The stakes are high in transatlantic trade
The United States and the European Union together account for the world’s most significant commercial relationship, with bilateral trade in goods and services reaching €1.7 trillion ($2 trillion) in 2024 or about €4.6 billion per day, according to Eurostat.
Europe is a major buyer of U.S. crude oil, pharmaceuticals, aircraft, and cars, while the U.S. imports high volumes of European cars, chemicals, wine, and medical devices. While Trump has fixated on the EU’s €198 billion ($233 billion) surplus in goods, U.S. dominance in services such as cloud computing and legal consulting helps offset that imbalance, bringing the real trade deficit down to roughly €50 billion ($59 billion).
But Trump’s focus on goods, and his calls for “fair” trade, have prompted a sharp shift in tone from prior administrations which typically kept tariffs low 1.47% on EU imports to the US and 1.35% in reverse and engaged in more collaborative trade talks.
US consumers and businesses may pay the price
Raising tariffs may appeal to Trump’s base as a show of economic strength, but analysts warn the fallout will likely be felt at home and soon. Higher import costs almost always translate into higher retail prices for consumers, especially for goods with few domestic substitutes.
European luxury carmakers like Mercedes-Benz, which assembles some vehicles in Alabama, say they can cushion some of the blow for now. But across the board, auto prices and the cost of consumer goods are expected to climb if tariffs rise sharply. Makers of spirits like Italy’s Campari Group have hinted they may absorb or adjust prices based on market conditions, but warn that long-term uncertainty could harm competitiveness.

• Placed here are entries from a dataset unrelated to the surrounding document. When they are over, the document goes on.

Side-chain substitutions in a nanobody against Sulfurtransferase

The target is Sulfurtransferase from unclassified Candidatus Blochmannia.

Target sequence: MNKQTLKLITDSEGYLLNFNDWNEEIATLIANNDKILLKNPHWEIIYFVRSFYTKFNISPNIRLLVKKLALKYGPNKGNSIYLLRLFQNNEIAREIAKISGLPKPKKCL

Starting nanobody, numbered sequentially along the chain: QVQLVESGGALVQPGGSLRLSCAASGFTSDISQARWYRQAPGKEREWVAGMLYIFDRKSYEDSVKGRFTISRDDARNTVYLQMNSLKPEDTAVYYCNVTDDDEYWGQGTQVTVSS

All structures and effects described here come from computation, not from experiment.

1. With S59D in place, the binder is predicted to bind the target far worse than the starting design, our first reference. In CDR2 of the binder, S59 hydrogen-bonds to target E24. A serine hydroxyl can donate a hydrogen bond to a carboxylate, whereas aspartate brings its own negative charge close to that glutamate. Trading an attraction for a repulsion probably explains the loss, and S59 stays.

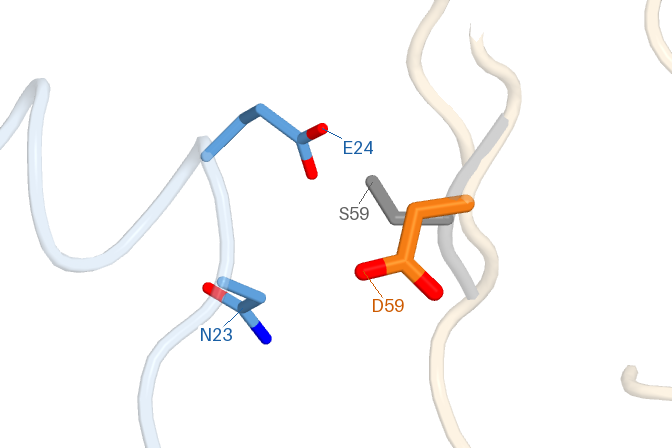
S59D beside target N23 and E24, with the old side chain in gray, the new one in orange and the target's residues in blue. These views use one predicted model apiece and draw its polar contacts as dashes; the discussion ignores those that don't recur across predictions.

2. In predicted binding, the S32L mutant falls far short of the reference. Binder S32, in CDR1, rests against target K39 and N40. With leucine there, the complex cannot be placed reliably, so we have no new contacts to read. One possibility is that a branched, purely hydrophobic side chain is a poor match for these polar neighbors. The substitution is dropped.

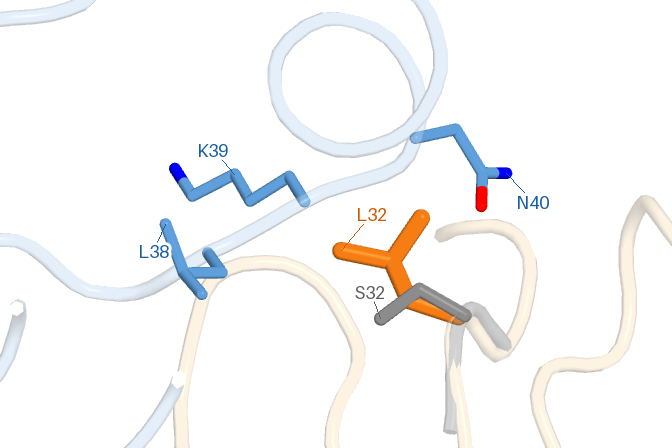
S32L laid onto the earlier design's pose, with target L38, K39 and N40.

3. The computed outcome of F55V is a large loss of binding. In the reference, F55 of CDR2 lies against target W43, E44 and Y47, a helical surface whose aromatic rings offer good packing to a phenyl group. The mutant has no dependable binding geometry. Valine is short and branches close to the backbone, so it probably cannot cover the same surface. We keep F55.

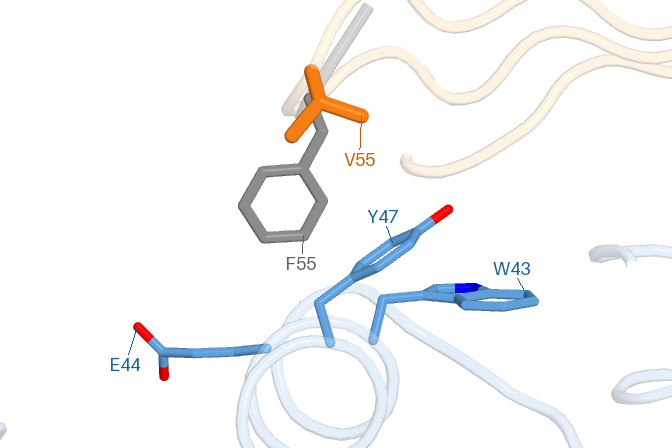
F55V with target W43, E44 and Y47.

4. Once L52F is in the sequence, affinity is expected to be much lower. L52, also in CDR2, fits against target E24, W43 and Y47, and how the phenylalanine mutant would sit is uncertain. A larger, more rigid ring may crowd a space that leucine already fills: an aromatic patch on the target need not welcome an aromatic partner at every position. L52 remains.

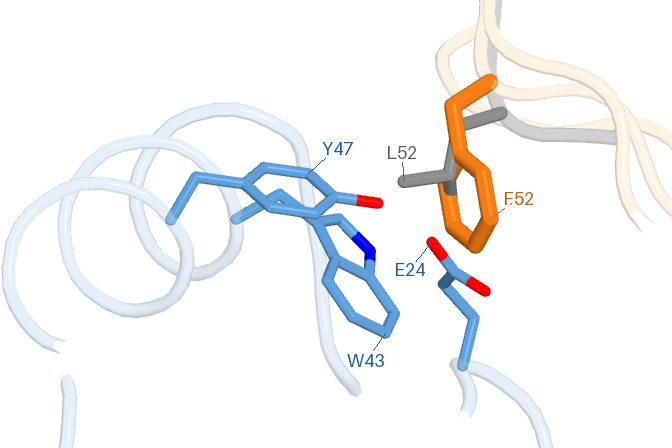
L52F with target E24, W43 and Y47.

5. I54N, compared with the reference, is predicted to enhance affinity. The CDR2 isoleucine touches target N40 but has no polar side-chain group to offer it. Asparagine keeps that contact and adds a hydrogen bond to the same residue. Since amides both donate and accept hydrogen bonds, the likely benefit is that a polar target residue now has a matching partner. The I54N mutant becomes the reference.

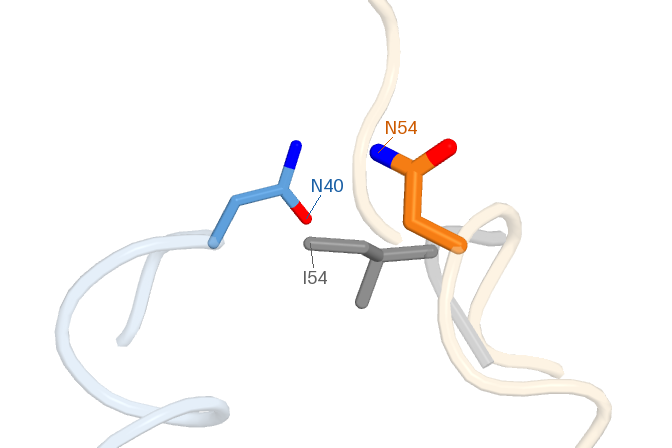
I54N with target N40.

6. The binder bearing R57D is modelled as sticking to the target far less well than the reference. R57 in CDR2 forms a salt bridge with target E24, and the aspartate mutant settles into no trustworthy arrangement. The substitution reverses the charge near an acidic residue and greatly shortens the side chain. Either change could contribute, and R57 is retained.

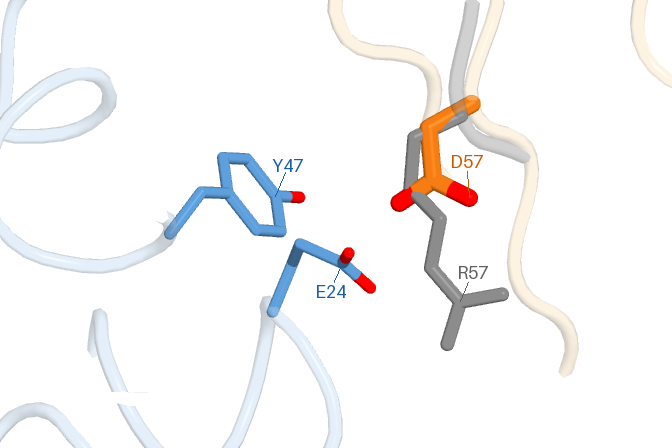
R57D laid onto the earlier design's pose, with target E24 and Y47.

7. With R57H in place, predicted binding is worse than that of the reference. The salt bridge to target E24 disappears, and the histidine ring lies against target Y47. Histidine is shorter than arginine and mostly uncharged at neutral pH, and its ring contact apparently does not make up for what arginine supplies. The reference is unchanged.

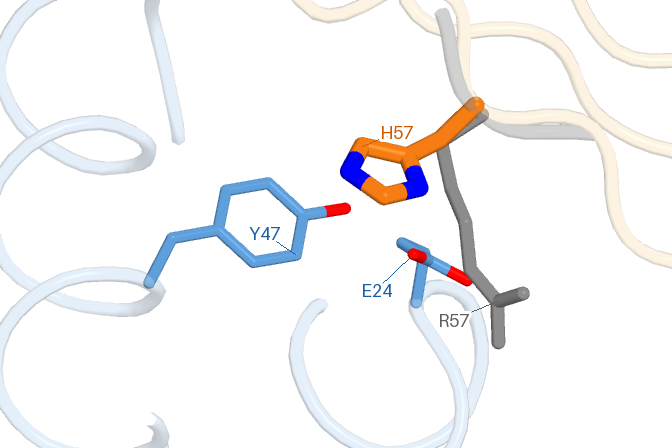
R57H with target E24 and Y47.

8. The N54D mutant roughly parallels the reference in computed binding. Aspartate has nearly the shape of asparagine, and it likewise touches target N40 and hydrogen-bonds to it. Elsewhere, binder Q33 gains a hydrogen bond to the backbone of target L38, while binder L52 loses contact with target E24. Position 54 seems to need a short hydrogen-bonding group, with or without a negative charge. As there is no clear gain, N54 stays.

“This kind of tariff escalation could squeeze US households at a time when inflation remains a sensitive political issue,” warned Holger Schmieding, chief economist at Berenberg Bank as reported by AP.
Meanwhile, US manufacturers that rely on imported parts could also suffer, with ripple effects through supply chains and job markets. Though Trump argues that restricting foreign imports will fuel a revival in domestic manufacturing, most analysts say such a shift would take years, if it materialises at all.
Trade tensions mask deeper issues
Trump has also taken aim at deeper policy issues including EU food safety rules that restrict products like chlorine-washed chicken and hormone-treated beef and Europe’s value-added tax (VAT), which ranges from 17% to 27%. But economists argue VAT systems are trade-neutral and aren’t typically negotiated in trade deals. The EU, for its part, insists its consumer and environmental regulations are non-negotiable.
“The EU cannot rewrite its internal market rules just to satisfy US complaints that often reflect misunderstandings about how Europe operates,” Schmieding said.
Could the US economy take a bigger hit?
A failure to reach a deal could be more economically painful for the US than the EU. A review by Brussels-based think tank Bruegel estimates that in the event of tariffs rising to 25%, US GDP could shrink by 0.7%, while the EU’s economy would lose around 0.3%.
Some multinational companies, like luxury giant LVMH, have floated the idea of shifting more production to the U.S. to avoid tariffs, but warn that such decisions are costly and may ultimately depend on whether a deal is reached.
With a tight deadline ahead, both sides may opt for a temporary framework that averts the worst-case scenario. Still, many in Europe believe the U.S. may back down from the most extreme tariff threats not out of goodwill but because of domestic economic realities.
“Trump may claim victory by rolling back some of the harsher threats,” said Schmieding. “But if tariffs remain high, it’s the American consumer who will bear the brunt.”